◆ About this task: Below are lines of data; restate word for word those running from the line containing "T58S with the" to the line containing "In CDR2, Leu56", inclusive, and no others.

◆ Data listing:
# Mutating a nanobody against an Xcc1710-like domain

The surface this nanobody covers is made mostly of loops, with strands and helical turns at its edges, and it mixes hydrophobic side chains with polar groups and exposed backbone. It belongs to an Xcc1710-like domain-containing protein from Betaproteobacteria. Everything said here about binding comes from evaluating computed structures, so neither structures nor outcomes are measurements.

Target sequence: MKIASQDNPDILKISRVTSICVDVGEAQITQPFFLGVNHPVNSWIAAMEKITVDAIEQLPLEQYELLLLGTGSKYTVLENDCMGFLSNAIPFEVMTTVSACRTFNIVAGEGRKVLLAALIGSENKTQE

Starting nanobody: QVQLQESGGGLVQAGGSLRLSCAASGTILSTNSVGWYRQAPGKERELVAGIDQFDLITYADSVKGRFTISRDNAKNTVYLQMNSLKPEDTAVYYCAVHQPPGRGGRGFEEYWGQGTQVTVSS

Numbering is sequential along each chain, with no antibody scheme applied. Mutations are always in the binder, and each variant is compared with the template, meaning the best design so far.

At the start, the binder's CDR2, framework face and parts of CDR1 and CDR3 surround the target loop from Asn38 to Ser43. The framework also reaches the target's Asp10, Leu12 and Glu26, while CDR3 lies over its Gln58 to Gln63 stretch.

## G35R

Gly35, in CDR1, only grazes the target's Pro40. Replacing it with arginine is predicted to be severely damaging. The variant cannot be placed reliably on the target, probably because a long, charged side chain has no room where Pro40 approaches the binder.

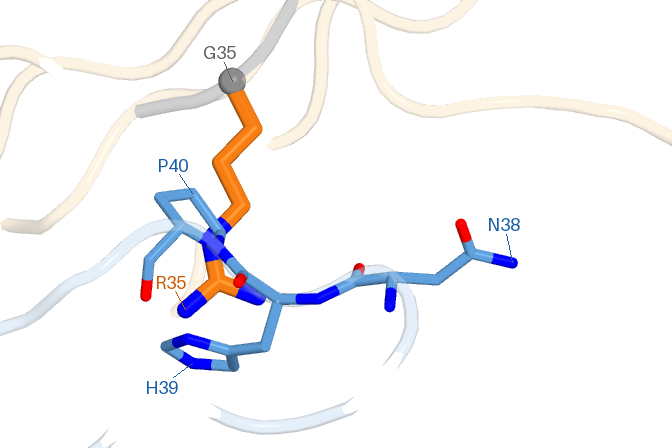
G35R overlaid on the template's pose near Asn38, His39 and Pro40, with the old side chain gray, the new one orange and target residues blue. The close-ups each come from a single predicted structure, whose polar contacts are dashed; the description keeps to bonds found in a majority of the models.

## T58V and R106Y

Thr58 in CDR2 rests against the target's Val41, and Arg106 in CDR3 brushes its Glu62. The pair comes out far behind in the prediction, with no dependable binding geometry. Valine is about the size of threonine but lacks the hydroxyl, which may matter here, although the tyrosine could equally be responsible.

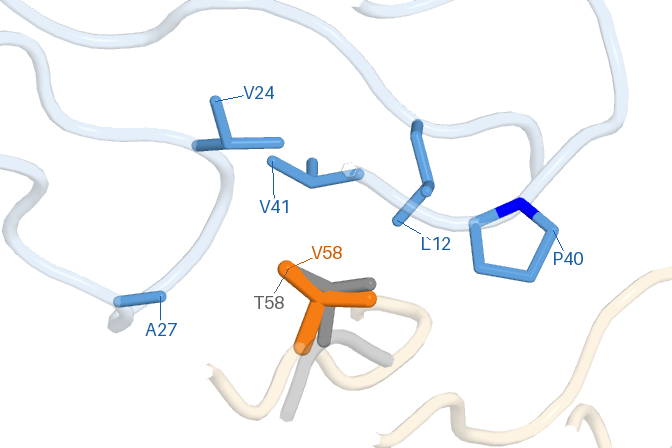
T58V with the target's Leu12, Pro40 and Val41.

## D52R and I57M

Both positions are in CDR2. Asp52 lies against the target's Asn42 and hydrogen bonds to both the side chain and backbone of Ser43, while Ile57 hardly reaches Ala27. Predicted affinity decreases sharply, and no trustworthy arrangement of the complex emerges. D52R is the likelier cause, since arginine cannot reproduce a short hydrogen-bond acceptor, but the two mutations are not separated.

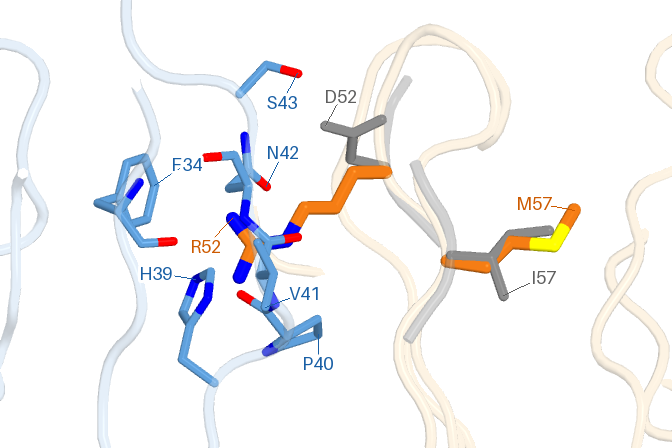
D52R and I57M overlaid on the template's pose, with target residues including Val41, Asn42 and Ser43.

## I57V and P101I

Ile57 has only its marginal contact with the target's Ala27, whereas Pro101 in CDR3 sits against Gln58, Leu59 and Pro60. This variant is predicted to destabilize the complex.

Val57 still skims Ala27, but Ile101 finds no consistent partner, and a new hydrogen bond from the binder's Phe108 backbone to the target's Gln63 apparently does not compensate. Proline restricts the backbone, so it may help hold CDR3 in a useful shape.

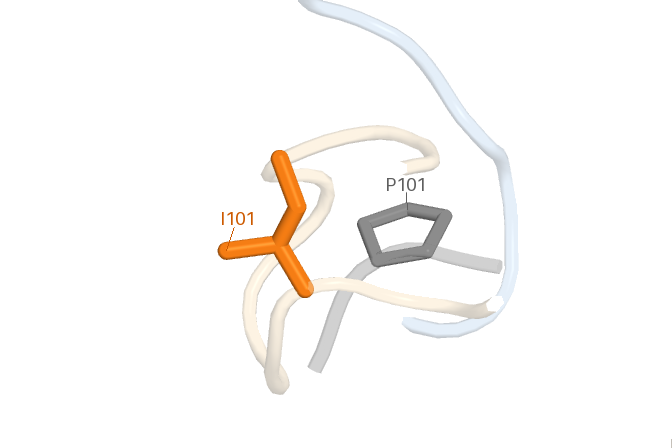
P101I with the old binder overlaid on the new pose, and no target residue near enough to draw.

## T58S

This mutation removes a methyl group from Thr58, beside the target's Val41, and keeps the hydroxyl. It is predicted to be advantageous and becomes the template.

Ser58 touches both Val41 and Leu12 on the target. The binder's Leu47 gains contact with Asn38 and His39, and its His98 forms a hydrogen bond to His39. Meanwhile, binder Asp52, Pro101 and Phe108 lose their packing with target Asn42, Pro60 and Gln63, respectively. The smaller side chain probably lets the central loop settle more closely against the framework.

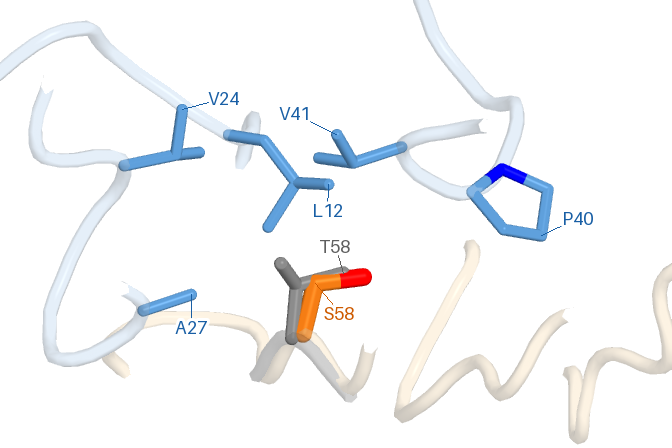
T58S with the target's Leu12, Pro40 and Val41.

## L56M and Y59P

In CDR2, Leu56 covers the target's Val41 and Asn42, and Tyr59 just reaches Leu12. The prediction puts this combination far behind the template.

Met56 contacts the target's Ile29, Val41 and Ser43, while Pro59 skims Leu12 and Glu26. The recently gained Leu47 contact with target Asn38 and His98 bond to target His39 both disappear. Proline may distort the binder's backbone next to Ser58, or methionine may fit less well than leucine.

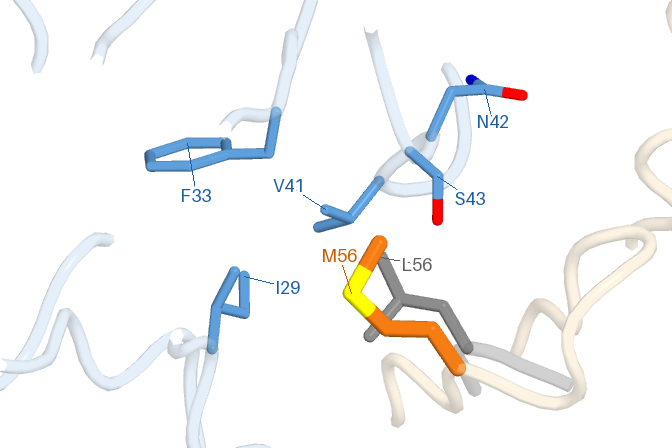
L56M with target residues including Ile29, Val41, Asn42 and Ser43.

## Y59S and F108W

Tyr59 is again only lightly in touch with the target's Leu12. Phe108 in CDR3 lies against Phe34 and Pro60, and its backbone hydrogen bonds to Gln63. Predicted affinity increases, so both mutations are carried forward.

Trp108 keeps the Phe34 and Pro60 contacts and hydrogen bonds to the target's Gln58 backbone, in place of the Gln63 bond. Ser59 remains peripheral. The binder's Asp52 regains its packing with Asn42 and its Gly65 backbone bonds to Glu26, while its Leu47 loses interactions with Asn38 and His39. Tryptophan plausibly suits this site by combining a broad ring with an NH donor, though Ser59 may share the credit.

◆ Task result:
T58S with the target's Leu12, Pro40 and Val41.

## L56M and Y59P

In CDR2, Leu56 covers the target's Val41 and Asn42, and Tyr59 just reaches Leu12. The prediction puts this combination far behind the template.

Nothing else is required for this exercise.